SPICA will look deeper into space than any space telescope has before. Because SAFARI has ultrasensitive detectors cooled to slightly above absolute zero, it can pick up weaker far-infrared radiation than previous space cameras. Precise on-ground and in-space calibration is crucial to the accuracy of the sensors and the success of the mission. To design and optimize these calibration systems, the team at SRON turned to a COMSOL Multiphysics simulation as their guide.
Beating the heat in a telescope calibration system
The calibration source for SAFARI contains a blackbody cavity, or radiation source, that provides radiation with a spectrum depending only on the source temperature, making it a very reliable and accurate calibrator. “However, SAFARI’s detectors are so sensitive that the power produced by the source is approximately a million times too high and must be optically diluted using apertures and an integrating sphere,” said Chris de Jonge, a design engineer at SRON. “After passing through the integrating sphere, radiation with the correct power and spectral distribution is then reimaged onto SAFARI’s detector arrays for calibration.” Between the radiation source and integrating sphere is a mechanical shutter and iris mechanism. The shutter opens and closes the aperture to the radiation source, while the iris fine-tunes and modulates the output power.
Thermal management is vital: the system is held in a “super-dark” environment at 4.5 kelvins (K) to decrease the background radiation from the equipment itself. Variation in the base temperature of the detectors, background radiation (affected by the orientation of the spacecraft), and power dissipated by the iris and shutter mechanisms can all disrupt calibration.

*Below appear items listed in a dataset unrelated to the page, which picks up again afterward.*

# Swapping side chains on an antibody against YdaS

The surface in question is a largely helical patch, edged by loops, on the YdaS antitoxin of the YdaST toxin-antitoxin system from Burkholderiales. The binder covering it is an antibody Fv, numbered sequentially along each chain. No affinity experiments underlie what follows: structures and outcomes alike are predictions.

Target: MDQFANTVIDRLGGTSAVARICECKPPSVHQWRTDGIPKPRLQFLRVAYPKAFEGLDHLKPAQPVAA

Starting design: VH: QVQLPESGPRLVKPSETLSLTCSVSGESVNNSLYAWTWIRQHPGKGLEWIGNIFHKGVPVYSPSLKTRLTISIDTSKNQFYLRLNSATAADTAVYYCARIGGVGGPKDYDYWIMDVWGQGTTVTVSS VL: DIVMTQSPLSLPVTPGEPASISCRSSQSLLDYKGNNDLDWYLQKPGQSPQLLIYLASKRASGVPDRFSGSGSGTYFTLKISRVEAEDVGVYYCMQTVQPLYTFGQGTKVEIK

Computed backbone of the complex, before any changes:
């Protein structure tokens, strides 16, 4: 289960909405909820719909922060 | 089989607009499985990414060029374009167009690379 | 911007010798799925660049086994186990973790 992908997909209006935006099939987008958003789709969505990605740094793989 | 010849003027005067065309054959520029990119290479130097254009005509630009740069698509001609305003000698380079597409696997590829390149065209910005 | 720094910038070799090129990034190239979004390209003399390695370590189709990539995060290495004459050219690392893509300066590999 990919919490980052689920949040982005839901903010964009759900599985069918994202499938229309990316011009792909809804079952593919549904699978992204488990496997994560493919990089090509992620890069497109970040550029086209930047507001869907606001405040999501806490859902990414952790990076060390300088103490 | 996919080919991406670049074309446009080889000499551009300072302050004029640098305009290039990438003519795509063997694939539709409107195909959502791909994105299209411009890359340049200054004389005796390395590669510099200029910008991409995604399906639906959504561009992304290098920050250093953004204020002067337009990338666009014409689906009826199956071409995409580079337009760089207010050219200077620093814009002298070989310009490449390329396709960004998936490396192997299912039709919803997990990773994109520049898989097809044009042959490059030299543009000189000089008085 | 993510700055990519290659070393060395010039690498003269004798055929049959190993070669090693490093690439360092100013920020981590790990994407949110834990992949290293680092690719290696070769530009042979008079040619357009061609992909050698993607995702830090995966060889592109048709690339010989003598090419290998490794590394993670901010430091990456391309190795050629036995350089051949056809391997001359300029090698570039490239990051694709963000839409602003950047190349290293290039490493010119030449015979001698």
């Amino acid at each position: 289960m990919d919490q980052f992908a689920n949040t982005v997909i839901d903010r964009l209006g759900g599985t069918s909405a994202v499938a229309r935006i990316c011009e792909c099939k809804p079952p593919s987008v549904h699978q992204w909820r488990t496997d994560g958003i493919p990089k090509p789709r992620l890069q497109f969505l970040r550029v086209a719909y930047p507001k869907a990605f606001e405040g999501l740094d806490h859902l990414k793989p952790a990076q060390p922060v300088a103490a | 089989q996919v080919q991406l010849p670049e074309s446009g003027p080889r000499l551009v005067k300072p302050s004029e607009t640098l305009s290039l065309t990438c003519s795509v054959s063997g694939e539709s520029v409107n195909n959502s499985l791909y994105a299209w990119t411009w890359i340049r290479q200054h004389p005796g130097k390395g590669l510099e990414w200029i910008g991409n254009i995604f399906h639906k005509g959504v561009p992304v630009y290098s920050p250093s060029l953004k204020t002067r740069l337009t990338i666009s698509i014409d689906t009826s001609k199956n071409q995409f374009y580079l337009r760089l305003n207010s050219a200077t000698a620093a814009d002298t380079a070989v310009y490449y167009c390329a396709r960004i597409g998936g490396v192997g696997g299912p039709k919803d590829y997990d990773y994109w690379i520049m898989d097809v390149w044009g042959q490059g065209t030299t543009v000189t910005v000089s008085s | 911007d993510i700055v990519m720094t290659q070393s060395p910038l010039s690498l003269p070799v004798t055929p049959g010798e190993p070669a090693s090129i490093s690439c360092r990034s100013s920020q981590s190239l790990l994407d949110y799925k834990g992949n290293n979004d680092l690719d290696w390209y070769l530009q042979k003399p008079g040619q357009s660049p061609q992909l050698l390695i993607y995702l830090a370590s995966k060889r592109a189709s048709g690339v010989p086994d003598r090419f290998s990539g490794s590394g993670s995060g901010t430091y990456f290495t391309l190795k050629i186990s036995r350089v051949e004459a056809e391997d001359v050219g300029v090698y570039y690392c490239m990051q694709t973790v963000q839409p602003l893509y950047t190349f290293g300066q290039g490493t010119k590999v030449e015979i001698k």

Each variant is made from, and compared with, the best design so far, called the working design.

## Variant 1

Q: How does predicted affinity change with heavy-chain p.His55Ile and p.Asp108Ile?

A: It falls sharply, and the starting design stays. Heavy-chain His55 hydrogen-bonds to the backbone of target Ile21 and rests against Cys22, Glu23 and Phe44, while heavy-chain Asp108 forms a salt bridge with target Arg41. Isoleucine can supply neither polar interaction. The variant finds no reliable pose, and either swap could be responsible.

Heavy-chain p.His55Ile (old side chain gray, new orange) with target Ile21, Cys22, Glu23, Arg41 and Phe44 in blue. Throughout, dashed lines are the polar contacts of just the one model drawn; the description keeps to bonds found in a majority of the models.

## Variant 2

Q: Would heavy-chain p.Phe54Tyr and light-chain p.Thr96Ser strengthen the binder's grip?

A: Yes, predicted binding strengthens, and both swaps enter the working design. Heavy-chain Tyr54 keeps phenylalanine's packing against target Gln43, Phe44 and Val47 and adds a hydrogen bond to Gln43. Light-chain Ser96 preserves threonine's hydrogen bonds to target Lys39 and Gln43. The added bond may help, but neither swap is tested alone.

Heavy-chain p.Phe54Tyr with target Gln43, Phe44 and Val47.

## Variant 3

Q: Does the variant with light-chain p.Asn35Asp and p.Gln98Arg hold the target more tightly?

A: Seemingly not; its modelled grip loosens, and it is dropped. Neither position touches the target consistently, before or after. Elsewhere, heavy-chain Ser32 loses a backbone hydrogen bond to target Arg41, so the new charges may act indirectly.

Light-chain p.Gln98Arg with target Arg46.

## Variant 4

“The radiation source temperature can be set between 95 and 300 K to generate radiation—this creates a large temperature differential between the source and the 4.5 K environment, while available cooling power at these temperatures is limited to just tens of milliwatts,” de Jonge explained. “To account for this, we needed to design a thermally insulating suspension system.” The SRON team needed a stiff suspension with a high resonance frequency that would prevent heat transfer from the source to the rest of the device while also protecting it from unwanted vibrations.
Designing a thermally insulating suspension system
Using COMSOL simulations, de Jonge evaluated the heat load through the suspension and performed modal analyses on suspension concepts with different geometries and materials, seeking a tradeoff between mechanical stiffness and thermal load.
“Because of the large temperature gradient over the brackets and thermal properties that change very quickly as a function of temperature, temperature-dependent material properties had to be implemented,” he said. “Ultimately, we chose the solution that had the best combination of mechanical stiffness and thermal insulation.”
Based on the results, the team designed and optimized a configuration of thin (100 µm) stainless steel wires to hold the radiation source to a triangular frame.
Because stainless steel has low thermal conductivity at cryogenic temperatures and the cross-section of the wires is very small, heat conduction through the wires was limited, which the simulation confirmed. For a source temperature of 150 K, the experimental analysis showed 10.17 mW of conducted heat. The simulation results were in close agreement, accurate to within 0.01 mW. The design also had a resonant frequency of 720 Hz, high enough to ensure proper functioning of the radiation source.
Optimizing the iris and shutter for maximum efficiency
Next, de Jonge optimized the coil-driven iris and shutter mechanisms. The iris is driven by a voice-coil actuator and contains four stainless steel blades that rotate around frictionless bearings. The shutter is a magnetic latching device.
De Jonge used COMSOL to optimize the iris coil and housing geometry, aiming to minimize the current and dissipated heat during actuation. By performing a parametric sweep over the main design parameters on the air gap and number of coil windings, the team developed an optimal coil design that has a low driving current of 38 mA and a dissipation of just 1.6 mW.
SRON’s thermally stable deep-space sensing system is on the way
Because of SAFARI’s sensitive detectors and the need for dissipative mechanisms in cryogenic systems, maintaining a controlled thermal environment is vital to the success of SPICA’s mission. COMSOL allowed de Jonge and the team at SRON to optimize their design for the best thermal, material and structural conditions possible at extremely low temperatures. Their first tests of the SAFARI calibration source confirm the accuracy of the COMSOL simulations. SPICA is scheduled to launch into orbit in 2022, when SAFARI will help us unveil new mysteries of space beyond our solar system.